*RECORDS SUPPLIED*.
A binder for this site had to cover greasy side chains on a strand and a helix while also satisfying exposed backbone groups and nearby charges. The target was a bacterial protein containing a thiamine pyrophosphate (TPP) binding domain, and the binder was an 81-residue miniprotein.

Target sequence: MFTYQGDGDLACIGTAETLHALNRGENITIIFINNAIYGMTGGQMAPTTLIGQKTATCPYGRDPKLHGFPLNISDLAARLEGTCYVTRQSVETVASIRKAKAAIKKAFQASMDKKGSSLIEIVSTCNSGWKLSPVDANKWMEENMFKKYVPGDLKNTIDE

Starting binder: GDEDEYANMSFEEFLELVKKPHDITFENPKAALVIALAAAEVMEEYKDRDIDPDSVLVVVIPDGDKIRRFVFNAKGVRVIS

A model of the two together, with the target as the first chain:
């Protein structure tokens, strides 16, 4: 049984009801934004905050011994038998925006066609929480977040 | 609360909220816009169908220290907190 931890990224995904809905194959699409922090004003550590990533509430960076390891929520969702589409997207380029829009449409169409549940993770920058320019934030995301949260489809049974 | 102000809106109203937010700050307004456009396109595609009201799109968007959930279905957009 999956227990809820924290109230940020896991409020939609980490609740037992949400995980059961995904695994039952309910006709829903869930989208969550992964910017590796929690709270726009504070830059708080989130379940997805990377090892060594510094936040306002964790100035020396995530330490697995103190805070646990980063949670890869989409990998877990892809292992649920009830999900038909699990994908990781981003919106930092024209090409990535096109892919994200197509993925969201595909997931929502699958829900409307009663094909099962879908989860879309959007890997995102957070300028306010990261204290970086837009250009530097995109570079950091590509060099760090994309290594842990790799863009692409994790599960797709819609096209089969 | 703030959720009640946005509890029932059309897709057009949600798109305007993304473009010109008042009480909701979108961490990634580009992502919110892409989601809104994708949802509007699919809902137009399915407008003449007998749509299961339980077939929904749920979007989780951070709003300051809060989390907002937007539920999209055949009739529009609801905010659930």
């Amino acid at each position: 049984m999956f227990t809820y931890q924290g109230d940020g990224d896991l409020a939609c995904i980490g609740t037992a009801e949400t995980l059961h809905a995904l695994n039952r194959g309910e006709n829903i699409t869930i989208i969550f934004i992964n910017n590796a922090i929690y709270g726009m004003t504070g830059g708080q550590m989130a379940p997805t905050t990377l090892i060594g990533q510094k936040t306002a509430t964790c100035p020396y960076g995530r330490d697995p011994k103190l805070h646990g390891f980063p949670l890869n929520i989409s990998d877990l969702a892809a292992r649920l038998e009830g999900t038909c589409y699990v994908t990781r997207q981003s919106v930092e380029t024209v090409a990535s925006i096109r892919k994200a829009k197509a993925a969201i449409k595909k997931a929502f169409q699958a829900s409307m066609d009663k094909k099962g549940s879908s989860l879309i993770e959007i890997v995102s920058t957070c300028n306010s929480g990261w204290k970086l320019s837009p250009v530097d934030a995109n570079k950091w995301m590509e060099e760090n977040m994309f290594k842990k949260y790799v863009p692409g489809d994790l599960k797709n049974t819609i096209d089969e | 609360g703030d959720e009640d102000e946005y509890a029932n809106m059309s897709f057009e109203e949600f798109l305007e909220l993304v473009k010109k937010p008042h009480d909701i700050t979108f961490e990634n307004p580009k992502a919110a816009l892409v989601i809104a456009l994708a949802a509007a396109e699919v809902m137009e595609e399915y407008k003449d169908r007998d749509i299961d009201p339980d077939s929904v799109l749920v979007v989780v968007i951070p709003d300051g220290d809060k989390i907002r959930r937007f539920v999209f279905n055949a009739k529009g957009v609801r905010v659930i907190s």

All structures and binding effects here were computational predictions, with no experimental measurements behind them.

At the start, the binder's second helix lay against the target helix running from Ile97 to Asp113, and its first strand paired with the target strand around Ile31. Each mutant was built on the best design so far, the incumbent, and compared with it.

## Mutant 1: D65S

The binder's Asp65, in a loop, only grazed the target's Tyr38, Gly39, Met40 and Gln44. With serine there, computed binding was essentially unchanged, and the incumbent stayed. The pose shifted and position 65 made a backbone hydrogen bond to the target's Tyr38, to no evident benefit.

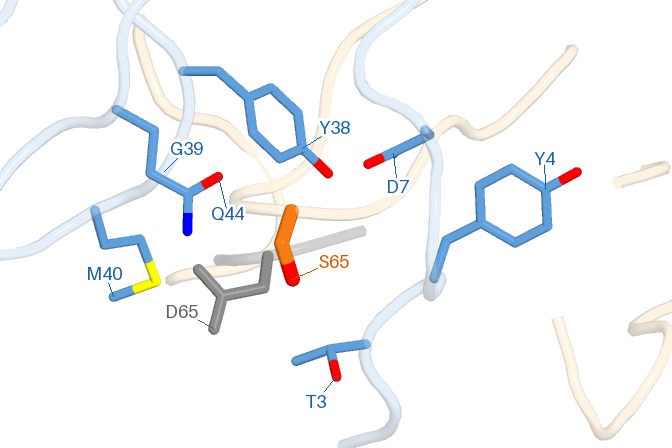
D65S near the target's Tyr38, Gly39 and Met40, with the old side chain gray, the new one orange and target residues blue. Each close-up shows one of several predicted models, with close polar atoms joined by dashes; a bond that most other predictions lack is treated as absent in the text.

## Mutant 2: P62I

*WHAT YOU HAVE TO DO*.
Beginning with the line that contains "The binder's Asp65, in" and ending with the final line of the entries, every line must be copied exactly; the pictures must not.

*SOLUTION TO THE EXERCISE*.
The binder's Asp65, in a loop, only grazed the target's Tyr38, Gly39, Met40 and Gln44. With serine there, computed binding was essentially unchanged, and the incumbent stayed. The pose shifted and position 65 made a backbone hydrogen bond to the target's Tyr38, to no evident benefit.

D65S near the target's Tyr38, Gly39 and Met40, with the old side chain gray, the new one orange and target residues blue. Each close-up shows one of several predicted models, with close polar atoms joined by dashes; a bond that most other predictions lack is treated as absent in the text.

## Mutant 2: P62I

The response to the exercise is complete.